Rede von Dr. Hermann Ehlers
  • Parteizugehörigkeit zum Zeitpunkt der Rede: (CDU)
  • Letzte offizielle eingetragene Parteizugehörigkeit: (CDU)
Meine Damen und Herren! Eine Aussprache über den Bericht sollte nach dem Vorschlag des Ältestenrates nicht stattfinden.

(Abg. Schoettle: D'as ist bedauerlich, Herr Präsident! — Abg. Dr. Krone: Sie waren doch dabei!)

- Es ist so beschlossen worden, Herr Abgeordneter Schoettle.

(Abg. Schoettle: Ich habe nichts dagegen! Es ist trotzdem bedauerlich, weil die Beschlüsse auf falschen Voraussetzungen beruhen! Abg. Dr. Horlacher: Es ist beschlossen!)

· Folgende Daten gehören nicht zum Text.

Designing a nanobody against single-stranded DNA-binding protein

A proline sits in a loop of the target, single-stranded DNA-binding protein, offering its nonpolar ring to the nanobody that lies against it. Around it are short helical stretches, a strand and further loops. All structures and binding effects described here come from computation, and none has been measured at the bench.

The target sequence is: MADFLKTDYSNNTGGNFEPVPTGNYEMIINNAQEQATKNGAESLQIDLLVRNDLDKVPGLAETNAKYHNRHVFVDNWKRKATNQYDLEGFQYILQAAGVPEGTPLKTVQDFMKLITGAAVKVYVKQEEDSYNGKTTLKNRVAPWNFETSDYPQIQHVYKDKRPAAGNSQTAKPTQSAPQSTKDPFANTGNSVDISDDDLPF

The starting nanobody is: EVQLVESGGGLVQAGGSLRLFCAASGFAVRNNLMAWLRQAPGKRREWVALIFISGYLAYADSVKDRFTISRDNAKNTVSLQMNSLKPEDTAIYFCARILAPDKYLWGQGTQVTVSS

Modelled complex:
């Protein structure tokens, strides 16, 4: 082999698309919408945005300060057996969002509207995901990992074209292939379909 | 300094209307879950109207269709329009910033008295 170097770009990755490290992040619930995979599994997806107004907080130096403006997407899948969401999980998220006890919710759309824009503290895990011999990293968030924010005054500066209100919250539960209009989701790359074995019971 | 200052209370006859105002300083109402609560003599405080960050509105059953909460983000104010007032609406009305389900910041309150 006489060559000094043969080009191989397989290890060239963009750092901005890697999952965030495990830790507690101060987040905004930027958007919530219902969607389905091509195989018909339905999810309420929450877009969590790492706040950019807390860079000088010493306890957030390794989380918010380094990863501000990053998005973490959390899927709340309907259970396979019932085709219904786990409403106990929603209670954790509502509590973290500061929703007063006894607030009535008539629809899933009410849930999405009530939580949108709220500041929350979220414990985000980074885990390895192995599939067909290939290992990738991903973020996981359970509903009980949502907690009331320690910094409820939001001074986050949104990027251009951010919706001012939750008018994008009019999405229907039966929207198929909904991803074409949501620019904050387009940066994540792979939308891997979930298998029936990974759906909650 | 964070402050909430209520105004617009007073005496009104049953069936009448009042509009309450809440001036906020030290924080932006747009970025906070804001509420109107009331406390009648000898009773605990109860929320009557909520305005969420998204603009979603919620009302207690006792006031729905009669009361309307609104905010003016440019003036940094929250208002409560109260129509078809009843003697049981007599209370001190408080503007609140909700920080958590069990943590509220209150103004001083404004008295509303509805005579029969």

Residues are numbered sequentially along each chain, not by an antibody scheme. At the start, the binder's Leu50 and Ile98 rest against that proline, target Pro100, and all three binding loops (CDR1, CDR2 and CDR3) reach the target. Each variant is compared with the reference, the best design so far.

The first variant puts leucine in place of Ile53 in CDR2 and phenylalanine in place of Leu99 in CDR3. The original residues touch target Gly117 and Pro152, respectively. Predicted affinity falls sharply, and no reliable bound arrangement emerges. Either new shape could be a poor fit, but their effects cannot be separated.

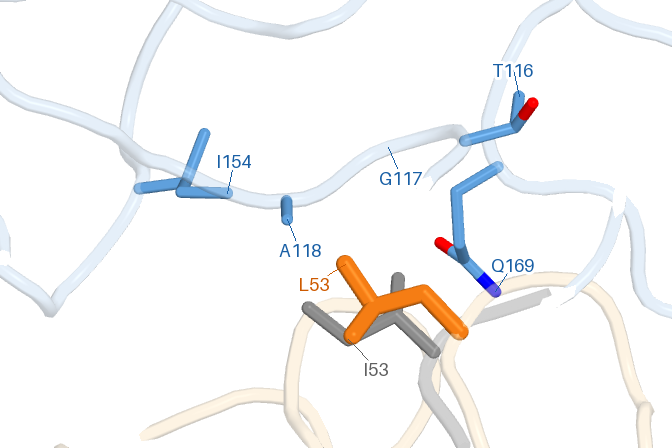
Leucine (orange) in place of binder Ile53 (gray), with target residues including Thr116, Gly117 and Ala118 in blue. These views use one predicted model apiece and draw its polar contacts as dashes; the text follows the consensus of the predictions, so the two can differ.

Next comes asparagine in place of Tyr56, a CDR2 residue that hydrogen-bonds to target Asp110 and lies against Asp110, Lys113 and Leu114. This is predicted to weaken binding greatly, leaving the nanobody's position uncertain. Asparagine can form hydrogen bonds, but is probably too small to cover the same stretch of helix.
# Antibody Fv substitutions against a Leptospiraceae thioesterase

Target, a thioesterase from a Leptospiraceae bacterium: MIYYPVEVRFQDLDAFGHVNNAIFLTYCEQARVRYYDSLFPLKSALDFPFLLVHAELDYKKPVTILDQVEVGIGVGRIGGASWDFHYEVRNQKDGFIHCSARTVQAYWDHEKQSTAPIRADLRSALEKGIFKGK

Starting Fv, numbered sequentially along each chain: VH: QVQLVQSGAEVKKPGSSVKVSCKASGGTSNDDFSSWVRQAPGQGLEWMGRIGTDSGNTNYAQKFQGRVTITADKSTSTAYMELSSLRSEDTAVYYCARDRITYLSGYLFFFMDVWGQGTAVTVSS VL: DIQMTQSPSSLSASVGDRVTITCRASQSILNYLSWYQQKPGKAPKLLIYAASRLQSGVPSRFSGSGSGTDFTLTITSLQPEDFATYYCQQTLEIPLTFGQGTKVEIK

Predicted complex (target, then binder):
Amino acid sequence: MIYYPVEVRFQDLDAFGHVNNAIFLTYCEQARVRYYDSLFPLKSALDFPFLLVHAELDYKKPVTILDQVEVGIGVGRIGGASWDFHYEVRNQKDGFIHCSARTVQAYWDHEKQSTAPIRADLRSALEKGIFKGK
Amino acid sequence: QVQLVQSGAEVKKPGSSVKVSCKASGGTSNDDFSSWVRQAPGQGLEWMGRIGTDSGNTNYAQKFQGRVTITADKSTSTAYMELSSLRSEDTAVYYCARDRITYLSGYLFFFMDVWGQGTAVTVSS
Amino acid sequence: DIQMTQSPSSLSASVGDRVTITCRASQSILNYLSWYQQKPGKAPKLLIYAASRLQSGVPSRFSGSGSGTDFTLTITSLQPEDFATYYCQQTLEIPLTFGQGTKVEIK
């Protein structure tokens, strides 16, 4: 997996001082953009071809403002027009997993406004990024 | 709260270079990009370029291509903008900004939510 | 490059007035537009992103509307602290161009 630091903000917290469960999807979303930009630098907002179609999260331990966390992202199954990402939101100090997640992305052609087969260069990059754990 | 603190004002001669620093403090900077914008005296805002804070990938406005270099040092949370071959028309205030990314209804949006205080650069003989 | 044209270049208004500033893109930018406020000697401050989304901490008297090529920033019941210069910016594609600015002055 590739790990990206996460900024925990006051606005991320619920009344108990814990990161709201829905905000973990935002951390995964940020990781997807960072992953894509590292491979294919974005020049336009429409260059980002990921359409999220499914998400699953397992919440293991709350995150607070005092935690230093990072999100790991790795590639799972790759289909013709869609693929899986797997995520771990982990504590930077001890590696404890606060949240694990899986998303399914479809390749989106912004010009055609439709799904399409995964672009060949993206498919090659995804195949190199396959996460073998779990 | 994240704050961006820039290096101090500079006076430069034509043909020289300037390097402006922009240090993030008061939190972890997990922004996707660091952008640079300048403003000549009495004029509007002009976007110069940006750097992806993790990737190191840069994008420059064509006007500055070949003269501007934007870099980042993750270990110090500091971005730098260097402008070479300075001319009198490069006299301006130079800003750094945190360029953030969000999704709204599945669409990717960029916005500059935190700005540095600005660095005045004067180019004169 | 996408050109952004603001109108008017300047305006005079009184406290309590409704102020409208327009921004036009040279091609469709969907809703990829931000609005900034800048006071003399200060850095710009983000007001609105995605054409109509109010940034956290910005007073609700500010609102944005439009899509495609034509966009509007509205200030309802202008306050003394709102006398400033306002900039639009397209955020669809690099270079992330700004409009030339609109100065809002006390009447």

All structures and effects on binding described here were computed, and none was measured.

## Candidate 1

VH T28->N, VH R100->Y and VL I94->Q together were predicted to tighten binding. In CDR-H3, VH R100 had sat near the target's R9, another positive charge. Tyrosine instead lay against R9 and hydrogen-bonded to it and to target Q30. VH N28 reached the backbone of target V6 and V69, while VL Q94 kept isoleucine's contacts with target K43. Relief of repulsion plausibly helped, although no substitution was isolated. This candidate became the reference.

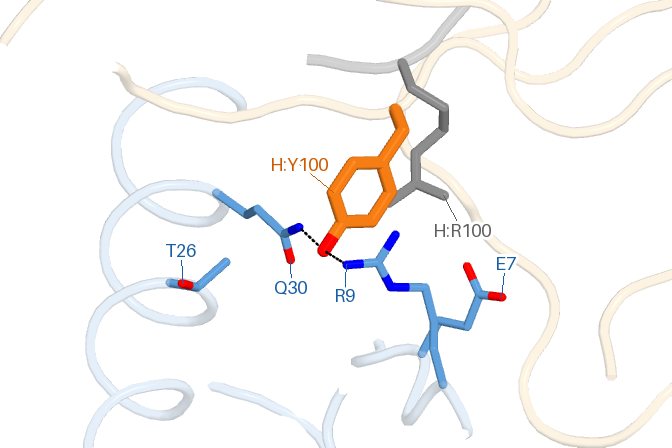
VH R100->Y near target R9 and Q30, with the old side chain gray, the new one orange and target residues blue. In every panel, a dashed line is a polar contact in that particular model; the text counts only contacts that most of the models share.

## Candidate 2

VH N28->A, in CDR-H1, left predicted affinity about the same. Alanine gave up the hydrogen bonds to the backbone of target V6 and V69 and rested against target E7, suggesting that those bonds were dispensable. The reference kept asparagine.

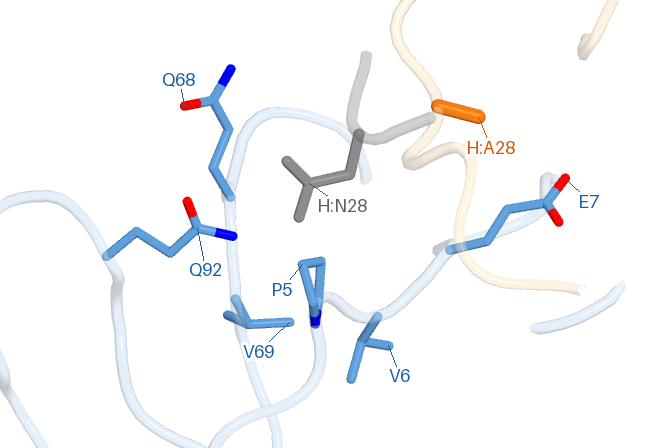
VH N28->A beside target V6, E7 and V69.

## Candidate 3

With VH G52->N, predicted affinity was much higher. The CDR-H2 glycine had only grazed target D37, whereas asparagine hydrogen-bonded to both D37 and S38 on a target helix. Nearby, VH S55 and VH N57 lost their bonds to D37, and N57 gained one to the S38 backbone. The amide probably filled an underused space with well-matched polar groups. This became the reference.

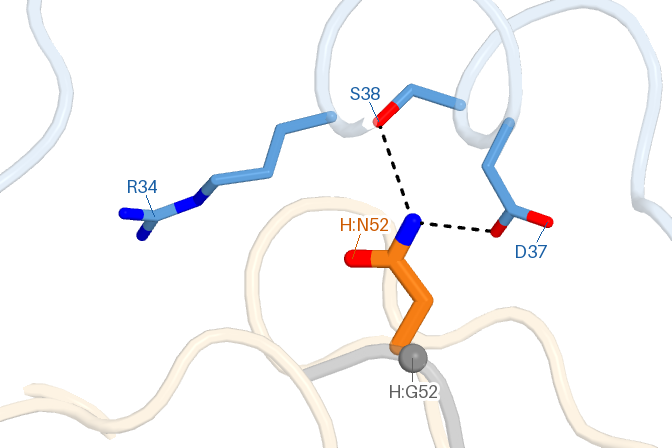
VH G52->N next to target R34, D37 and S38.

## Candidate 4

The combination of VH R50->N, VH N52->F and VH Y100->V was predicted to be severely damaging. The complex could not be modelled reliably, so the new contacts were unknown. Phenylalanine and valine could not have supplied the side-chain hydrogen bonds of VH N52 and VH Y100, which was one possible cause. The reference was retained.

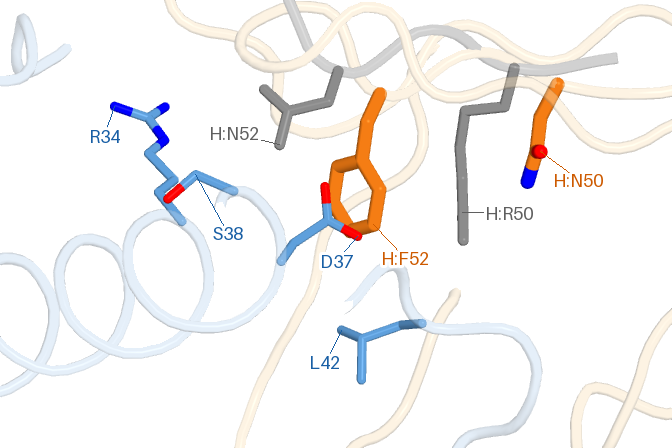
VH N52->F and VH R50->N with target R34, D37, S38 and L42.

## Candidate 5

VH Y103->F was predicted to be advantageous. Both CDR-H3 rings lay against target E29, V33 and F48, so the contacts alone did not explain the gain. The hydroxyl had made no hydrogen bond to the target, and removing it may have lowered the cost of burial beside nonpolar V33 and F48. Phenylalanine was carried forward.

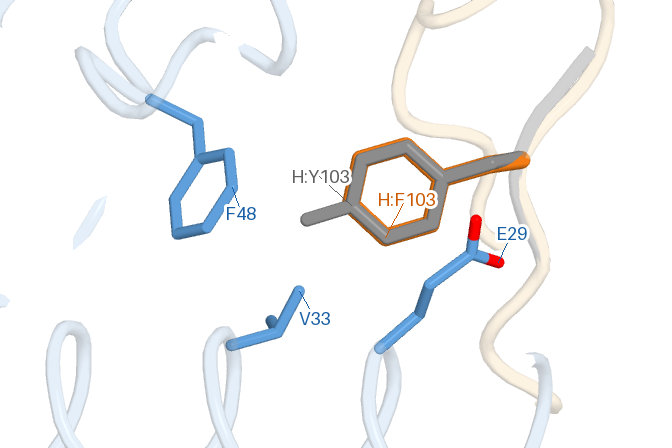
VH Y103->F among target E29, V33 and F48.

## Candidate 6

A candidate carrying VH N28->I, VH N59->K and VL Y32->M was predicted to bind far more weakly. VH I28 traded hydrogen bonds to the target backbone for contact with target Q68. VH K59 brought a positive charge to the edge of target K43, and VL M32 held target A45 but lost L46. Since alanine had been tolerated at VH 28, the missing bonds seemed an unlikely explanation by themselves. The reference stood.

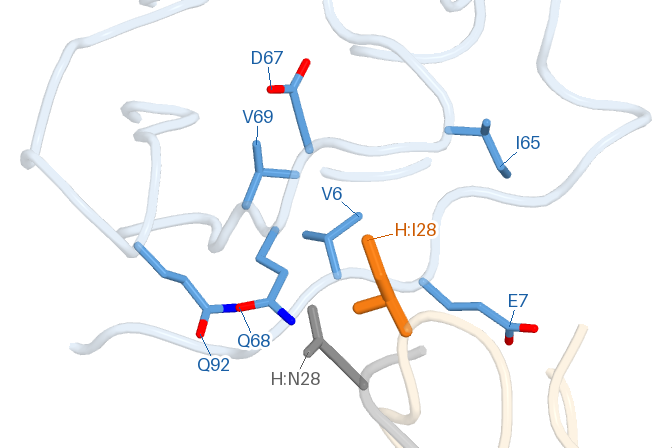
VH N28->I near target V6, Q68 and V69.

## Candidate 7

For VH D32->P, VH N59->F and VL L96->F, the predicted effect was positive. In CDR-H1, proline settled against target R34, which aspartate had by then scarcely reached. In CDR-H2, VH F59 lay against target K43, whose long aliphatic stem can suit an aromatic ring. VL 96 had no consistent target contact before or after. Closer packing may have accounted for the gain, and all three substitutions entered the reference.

Ich komme zur Abstimmung über den Antrag des Ausschusses auf Drucksache Nr. 1929. Ich bitte die Damen und Herren, die diesem Antrag zuzustimmen wünschen, eine Hand zu erheben. — Ich bitte um die 'Gegenprobe. — Enthaltungen? — Bei
wenigen Enthaltungen im übrigen einstimmig angenommen. — Sie haben sich enthalten oder dagegen gestimmt, Herr Schoettle? Ich möchte kein falsches Protokoll machen.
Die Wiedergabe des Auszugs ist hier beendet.